Pictogender: a gender that can only be described through imagery. A pictogender individual might only be able to describe their gender with icons, symbols, emojis, color gradients, or some other visual.

Pinkcoric: A gender related to pinkcore.

Punque: a gender characterized by the punk aesthetic, fashion, culture, music and attitude.  Can be used as a descriptor or as a noun.

Puppetic: A xenogender related to puppets/marionettes.

Sadcoric: A gender related to sadcore

Sapphiregender: A gender that is aesthetically related to sapphires, a gender that is feminine, non-binary, and vaguely fluid.

Savmysterius: a masculine xenogender that feels shrouded in fog and is hard to define. It’s slightly fluid, golden and ancient, and draws influence from many sources, including: crystals & forests, stars & death, old gods & demons, angels and the fae.

Sexygender: a gender that is very, very sexy

Shampooium: a dermagender that feels sudsy like shampoo, and makes other genders feel healthy as well.

Shipwreckian: a gender somehow connected to shipwrecks, the deep sea, shades of blue and warm ocean waters.

Sliwarmasix: a slightly warm gender, it hovers slightly above other genders and never flares up.

Somnigender: a gender identity related to, dependent upon, or inexorably connected to a feeling of sleepiness or tiredness.

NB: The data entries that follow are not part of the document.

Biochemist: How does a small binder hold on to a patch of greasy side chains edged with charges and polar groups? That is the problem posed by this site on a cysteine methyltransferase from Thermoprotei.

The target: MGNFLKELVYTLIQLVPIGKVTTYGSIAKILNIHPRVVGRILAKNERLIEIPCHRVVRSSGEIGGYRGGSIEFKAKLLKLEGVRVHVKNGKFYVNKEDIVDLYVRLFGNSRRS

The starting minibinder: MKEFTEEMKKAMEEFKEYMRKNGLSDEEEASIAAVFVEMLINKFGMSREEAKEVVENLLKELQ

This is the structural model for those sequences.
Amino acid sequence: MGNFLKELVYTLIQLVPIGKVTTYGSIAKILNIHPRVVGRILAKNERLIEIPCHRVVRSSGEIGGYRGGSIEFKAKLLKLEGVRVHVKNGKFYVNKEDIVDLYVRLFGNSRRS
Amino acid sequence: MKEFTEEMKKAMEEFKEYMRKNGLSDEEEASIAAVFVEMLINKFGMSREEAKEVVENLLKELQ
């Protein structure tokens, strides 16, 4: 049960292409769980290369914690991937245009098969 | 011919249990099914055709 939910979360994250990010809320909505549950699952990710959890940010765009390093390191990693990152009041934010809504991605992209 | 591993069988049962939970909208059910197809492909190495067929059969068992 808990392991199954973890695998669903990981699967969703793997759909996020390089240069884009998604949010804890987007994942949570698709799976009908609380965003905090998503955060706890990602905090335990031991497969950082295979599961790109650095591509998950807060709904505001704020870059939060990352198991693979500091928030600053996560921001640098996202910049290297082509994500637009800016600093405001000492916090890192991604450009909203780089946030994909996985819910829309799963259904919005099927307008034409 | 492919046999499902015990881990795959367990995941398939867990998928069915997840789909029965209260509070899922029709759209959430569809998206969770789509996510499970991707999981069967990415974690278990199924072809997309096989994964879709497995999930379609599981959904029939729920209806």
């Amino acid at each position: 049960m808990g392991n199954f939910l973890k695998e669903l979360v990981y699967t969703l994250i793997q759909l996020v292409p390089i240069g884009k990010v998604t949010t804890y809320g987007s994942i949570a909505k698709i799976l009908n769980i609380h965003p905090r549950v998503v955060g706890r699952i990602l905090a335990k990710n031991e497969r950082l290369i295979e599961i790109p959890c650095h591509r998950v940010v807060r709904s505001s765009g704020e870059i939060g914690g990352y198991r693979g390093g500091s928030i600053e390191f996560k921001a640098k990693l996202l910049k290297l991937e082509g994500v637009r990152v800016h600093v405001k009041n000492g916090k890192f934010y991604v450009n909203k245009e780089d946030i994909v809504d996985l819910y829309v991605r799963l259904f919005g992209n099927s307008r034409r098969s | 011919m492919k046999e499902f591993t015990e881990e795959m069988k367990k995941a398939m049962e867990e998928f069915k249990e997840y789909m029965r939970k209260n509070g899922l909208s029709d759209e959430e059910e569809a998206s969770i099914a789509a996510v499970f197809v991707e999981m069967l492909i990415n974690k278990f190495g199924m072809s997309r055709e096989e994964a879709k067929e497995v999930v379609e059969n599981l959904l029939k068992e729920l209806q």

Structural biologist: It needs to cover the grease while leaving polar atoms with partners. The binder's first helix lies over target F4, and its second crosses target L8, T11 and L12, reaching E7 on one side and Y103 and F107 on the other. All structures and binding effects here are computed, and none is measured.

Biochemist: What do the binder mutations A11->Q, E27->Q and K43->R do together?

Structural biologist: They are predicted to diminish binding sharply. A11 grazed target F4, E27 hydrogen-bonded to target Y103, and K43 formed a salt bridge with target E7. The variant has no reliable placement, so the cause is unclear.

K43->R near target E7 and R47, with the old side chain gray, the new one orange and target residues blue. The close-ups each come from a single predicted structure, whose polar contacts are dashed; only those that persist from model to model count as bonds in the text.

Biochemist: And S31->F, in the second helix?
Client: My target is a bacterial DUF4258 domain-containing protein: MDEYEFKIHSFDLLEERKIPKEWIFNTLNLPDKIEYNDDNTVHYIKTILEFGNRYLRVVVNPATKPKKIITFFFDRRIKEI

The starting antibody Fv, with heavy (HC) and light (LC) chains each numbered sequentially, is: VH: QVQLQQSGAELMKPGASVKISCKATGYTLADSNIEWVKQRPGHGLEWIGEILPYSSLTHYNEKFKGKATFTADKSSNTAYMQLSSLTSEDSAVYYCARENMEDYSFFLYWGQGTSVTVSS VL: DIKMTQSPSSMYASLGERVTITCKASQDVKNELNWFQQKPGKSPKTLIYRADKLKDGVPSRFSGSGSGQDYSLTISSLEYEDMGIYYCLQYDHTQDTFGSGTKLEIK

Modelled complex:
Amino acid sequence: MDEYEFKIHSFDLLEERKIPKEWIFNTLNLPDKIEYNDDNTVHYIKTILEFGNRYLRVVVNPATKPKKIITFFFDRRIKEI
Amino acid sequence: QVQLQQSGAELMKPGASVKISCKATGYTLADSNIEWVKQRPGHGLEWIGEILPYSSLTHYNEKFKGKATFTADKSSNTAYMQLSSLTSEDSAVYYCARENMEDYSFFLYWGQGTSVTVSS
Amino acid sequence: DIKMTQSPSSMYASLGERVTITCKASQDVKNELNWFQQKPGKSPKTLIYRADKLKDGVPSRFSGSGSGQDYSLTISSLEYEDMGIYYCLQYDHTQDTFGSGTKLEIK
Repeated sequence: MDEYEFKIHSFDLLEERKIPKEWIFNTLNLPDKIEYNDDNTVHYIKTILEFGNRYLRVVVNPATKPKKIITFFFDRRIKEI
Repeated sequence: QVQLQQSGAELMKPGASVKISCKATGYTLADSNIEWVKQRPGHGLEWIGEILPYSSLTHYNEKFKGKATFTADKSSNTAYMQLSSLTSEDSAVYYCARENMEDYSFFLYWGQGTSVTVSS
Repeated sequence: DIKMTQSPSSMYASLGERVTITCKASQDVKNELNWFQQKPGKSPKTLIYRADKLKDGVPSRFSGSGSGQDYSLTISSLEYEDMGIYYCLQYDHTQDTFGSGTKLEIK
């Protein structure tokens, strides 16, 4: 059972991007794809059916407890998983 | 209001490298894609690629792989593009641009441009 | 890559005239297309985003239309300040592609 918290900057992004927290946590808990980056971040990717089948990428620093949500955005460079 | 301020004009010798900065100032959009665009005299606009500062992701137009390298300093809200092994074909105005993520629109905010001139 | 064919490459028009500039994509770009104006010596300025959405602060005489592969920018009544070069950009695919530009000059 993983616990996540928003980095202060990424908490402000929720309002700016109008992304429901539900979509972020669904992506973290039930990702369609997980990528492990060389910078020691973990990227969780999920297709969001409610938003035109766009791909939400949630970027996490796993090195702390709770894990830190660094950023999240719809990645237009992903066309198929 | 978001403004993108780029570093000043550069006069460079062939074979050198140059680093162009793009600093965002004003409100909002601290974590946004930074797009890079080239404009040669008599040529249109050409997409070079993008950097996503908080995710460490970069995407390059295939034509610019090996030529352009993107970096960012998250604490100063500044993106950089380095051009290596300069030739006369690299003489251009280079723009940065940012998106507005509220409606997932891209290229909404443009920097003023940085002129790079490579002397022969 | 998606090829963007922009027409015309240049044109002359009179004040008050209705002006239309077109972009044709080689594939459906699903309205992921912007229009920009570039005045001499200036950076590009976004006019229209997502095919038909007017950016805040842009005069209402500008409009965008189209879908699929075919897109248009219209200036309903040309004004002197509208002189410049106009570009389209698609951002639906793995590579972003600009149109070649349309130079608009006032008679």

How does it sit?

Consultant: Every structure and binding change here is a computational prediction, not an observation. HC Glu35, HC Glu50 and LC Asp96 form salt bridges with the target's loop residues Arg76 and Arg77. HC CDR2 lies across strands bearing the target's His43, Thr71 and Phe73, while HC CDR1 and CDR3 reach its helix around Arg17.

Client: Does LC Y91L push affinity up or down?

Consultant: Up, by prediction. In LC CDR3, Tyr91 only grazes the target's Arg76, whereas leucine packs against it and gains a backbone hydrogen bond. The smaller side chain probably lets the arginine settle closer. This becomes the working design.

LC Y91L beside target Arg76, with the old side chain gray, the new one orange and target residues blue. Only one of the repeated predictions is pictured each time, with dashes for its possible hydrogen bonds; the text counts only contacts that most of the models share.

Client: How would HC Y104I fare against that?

Alternately, it can refer to a gender that is difficult or impossible to perceive or identify due to feelings of sleepiness or tiredness.  Not a narcolepsy/insomnia-based neurogender, just general sleepiness.

Squishyic: a xenogender related to squishies.

Starboy: A gender related to boasting, cyberpunk, and crime.

Tenebric: a gender that feels cold and dark; it smells of moss and nature.

Traumacoric: A gender related to traumacore.

Urbisgender: a gender built like a city, composed of many, many parts that all function to help one another; full of many small parts and things to discover.

Vampcoric: a coric gender related to vampirecore.

Wanderlust Gender: a labyrinthine, eerie gender that’s impossible to navigate or map, but which causes no anxiety.  This gender is fun to explore even if it’s easy to get lost in.

Windowgender: a gender feeling like the space between the glass and the screen of the window thus either a free-flowing gender or for those who feel their genders are transparent!

Wingphinaec: a gender related to wings or having wings!

Witchcoric: a xenogender related to witchcore.

Xenoirgender: A gender based in emo, scene and other offshoots of goth.

Zombiecoric: a masculine, feminine or neutral gender based around zombiecore; feels decayed & dark, which isn’t necessarily a bad thing.